America’s Green Party—which analysts say was not a factor in Bush’s victory—views this election cycle with a mixture of frustration and hope. On one hand, in a statement, Green Presidential candidate David Cobb argues, “It’s very possible the election has been stolen for the second time in a row and again the Democrats have conceded rather than standing up for the right to vote and the right for people’s votes to count.” On the other hand, many Greens have celebrated the fact that, nationwide, their party has picked up an additional 40 seats in local and state government. These wins bring the total to 240 seats, which is up from 40 in 1996. For the first time, the District of Columbia and Mississippi now have Green officials. Cobb-LaMarche Media Director Blair Bobier adds, “We’ve registered more Green voters, we’ve boosted local campaigns, we’ve garnered fantastic media coverage and we’ve put Instant Runoff Voting in the forefront as a solution for the ‘spoiler’ voting dynamic.”
LCV’s Callahan says, “We are enormously proud of the fact that LCV won seven of eight congressional races where we invested significant resources, including helping elect two pro-environment Republicans and five Democrats.

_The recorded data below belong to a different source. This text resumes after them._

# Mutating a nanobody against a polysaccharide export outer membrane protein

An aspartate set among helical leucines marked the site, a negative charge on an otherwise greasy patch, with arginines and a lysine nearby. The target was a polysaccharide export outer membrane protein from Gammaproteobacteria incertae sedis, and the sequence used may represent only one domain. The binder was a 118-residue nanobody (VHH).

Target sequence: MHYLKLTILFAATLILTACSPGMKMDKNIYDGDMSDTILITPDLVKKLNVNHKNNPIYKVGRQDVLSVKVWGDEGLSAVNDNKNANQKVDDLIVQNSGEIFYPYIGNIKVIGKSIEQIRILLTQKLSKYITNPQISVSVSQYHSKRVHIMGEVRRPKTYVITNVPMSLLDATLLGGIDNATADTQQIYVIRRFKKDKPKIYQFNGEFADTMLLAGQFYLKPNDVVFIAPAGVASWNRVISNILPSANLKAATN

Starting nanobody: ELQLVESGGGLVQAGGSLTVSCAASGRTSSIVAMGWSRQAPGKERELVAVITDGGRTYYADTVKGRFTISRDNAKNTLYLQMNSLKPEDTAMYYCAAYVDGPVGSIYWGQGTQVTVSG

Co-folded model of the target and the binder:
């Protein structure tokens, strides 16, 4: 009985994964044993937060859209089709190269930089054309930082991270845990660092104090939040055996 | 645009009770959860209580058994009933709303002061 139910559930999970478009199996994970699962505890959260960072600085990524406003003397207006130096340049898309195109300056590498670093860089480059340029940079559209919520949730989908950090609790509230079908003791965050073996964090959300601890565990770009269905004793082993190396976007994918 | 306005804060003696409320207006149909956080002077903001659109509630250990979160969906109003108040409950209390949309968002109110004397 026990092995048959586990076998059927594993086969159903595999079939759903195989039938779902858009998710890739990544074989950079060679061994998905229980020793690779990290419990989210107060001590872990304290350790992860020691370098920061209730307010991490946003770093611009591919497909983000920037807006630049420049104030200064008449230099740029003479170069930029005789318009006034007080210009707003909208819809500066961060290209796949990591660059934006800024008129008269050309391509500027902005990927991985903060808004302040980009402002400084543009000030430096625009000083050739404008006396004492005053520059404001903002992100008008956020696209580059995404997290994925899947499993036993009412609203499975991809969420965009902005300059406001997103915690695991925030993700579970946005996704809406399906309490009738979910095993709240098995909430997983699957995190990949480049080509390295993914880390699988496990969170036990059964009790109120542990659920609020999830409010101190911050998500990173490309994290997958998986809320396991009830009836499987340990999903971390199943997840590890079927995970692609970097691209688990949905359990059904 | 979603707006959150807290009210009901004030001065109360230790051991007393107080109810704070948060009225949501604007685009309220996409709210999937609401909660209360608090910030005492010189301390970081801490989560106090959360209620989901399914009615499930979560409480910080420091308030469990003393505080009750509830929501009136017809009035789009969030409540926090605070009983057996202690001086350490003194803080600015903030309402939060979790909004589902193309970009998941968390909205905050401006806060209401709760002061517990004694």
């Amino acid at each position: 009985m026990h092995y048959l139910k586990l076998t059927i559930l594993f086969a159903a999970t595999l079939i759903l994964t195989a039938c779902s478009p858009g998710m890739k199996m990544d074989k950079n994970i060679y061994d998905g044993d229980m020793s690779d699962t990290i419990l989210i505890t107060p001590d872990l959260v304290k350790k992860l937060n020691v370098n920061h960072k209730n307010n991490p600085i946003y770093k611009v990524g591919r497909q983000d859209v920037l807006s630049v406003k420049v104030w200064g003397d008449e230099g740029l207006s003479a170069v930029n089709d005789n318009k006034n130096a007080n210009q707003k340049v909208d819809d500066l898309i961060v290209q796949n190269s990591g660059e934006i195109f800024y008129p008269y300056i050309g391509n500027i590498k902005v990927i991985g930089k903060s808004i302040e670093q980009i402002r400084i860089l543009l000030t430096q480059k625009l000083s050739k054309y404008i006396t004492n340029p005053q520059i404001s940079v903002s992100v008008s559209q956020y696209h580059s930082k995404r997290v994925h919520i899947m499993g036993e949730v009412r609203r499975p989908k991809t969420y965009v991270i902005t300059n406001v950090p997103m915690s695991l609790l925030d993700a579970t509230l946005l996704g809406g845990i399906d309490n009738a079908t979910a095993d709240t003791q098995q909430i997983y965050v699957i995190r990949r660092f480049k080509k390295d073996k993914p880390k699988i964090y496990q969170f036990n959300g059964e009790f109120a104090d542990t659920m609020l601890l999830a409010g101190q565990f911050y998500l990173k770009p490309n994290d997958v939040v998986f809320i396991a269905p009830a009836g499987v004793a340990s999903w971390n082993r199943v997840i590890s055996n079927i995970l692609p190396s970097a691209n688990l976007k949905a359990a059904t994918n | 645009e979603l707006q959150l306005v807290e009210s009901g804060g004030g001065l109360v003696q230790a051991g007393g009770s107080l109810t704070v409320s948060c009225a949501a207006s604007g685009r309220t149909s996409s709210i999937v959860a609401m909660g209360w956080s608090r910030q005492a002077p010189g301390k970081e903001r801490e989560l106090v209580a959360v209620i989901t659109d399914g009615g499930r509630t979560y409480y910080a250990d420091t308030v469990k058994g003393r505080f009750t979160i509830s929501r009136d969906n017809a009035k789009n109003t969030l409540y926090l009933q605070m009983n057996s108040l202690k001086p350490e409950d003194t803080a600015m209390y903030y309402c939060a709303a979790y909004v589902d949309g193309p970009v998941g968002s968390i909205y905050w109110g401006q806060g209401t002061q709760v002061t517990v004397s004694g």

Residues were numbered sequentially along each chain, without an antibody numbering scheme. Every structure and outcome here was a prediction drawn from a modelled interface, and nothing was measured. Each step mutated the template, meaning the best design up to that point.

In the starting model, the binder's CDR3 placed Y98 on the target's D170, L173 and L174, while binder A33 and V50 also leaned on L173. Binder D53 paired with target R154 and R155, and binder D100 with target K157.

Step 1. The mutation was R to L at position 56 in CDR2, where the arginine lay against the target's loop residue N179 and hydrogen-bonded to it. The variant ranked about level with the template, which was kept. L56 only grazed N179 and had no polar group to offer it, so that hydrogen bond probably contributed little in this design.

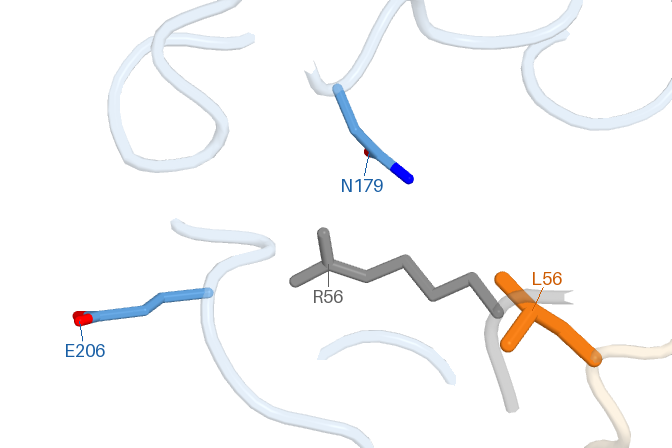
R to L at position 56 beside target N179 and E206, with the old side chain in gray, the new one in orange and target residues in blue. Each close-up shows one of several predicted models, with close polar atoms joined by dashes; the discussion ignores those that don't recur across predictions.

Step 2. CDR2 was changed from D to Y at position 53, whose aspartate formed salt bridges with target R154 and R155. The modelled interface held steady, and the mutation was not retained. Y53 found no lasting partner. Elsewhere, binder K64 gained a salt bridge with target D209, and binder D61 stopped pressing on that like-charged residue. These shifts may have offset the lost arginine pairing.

In total, nearly 90 percent of our endorsed congressional candidates were victorious on November 2.” For example, Callahan says her group helped Ken Salazar of Colorado win a Senate seat because of focus on his opponent’s ties to polluters.

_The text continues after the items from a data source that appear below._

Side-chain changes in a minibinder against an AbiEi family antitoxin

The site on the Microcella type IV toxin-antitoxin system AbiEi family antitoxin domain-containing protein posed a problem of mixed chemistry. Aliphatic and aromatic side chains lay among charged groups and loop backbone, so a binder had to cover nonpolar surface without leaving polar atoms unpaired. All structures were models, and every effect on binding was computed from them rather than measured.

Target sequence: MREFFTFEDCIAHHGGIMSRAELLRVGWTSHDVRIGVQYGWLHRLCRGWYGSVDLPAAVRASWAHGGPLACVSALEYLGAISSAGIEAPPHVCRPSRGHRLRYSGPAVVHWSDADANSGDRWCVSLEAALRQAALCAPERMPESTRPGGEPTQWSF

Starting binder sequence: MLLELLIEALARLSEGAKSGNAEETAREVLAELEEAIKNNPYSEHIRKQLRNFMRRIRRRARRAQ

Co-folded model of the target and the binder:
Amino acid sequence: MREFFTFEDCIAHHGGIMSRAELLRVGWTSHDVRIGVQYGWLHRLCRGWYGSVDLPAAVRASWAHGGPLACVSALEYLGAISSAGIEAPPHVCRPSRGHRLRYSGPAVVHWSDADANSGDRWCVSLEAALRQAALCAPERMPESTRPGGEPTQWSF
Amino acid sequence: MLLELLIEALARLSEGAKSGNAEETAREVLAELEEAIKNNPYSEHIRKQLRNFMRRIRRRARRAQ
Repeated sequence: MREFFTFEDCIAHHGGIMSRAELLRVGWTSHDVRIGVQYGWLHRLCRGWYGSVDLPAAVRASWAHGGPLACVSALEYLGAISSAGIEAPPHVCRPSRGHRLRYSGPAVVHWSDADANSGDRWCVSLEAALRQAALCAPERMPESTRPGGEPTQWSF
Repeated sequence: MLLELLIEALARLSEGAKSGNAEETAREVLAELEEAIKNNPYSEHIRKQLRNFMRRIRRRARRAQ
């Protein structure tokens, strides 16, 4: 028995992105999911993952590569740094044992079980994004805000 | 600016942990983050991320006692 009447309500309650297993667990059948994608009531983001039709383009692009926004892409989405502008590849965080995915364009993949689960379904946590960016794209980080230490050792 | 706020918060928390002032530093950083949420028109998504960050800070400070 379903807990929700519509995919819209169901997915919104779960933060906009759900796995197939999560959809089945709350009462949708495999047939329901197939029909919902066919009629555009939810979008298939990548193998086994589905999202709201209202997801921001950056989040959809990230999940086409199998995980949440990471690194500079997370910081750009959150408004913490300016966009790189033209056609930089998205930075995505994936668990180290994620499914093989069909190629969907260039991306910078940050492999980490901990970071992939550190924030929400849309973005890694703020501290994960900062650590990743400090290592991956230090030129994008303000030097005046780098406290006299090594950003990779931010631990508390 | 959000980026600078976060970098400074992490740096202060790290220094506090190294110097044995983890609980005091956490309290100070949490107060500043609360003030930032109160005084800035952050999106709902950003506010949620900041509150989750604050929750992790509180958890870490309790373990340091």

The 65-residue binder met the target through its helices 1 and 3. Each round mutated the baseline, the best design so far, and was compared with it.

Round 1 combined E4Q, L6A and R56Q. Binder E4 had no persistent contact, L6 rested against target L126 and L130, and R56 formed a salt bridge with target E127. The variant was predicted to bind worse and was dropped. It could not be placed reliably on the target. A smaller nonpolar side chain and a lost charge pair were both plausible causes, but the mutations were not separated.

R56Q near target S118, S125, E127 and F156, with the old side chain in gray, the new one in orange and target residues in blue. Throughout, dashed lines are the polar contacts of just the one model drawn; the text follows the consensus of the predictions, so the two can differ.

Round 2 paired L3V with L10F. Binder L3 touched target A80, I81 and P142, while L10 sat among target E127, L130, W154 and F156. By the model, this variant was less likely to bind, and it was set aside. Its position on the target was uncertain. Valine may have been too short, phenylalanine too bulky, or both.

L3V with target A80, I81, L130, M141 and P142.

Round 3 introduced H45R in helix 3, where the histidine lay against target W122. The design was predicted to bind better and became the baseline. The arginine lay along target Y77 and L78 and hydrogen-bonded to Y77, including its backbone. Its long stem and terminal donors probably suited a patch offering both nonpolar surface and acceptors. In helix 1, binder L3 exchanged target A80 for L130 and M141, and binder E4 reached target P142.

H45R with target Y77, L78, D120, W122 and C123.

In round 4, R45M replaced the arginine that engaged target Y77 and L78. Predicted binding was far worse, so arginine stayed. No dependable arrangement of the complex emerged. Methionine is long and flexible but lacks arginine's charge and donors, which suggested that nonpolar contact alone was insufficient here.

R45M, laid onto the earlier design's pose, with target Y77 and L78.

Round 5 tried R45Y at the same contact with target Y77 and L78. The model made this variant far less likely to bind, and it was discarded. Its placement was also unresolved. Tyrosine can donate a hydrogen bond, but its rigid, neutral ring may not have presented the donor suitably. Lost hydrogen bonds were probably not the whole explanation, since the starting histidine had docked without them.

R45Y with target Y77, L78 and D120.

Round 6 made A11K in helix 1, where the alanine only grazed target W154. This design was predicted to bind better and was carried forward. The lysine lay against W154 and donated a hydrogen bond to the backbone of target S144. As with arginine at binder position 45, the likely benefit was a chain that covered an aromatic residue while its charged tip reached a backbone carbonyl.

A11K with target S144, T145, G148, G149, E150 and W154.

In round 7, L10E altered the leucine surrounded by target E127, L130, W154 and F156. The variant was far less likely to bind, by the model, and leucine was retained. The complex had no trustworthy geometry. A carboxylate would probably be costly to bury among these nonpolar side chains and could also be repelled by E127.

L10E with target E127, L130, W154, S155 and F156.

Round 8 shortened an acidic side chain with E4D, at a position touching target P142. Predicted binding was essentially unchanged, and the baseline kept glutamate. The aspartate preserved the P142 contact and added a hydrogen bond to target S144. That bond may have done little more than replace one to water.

Furthermore, many environmentalists point to a number of victories at the local and regional level because of ballot initiatives. Montana voters rejected a proposal to overturn a ban on controversial open pit cyanide leach mining, even though mining interests outspent their opponents five to one. California’s Marin County successfully passed an initiative, with 62 percent support, to ban the planting of genetically engineered crops within county limits.
Colorado passed Amendment 37, the first-ever statewide proposition on renewable energy. The new law will require that a percentage of retail electricity sales be derived from renewable sources, beginning with three percent in the year 2007 and increasing to 10 percent by 2015. The initiative also requires utilities to offer customers rebates for solar electric projects and puts a cap on how much utilities can raise residential customer rates to pay for the renewable technology. Coloradans for Clean Energy calls this “a tremendous victory for clean air and energy independence. It sends the utilities a message that their customers want cleaner energy and will vote for it at the ballot box.”
In the days since November 2, E has received a steady barrage of official statements, letters and press releases detailing the response of environmental and progressive groups to the election. While these groups repres
ent different stakeholders and work on different issues, the one common thread is hope for the future. Some activists have pointed out that there are enough Democratic Senators to filibuster particularly egregious proposals, and many point to local and state victories. As with most issues, though, the best line of defense may prove to be a free press, citizen activism and the court of public opinion. As NRDC’s Adams puts it, “Failure is not an option.”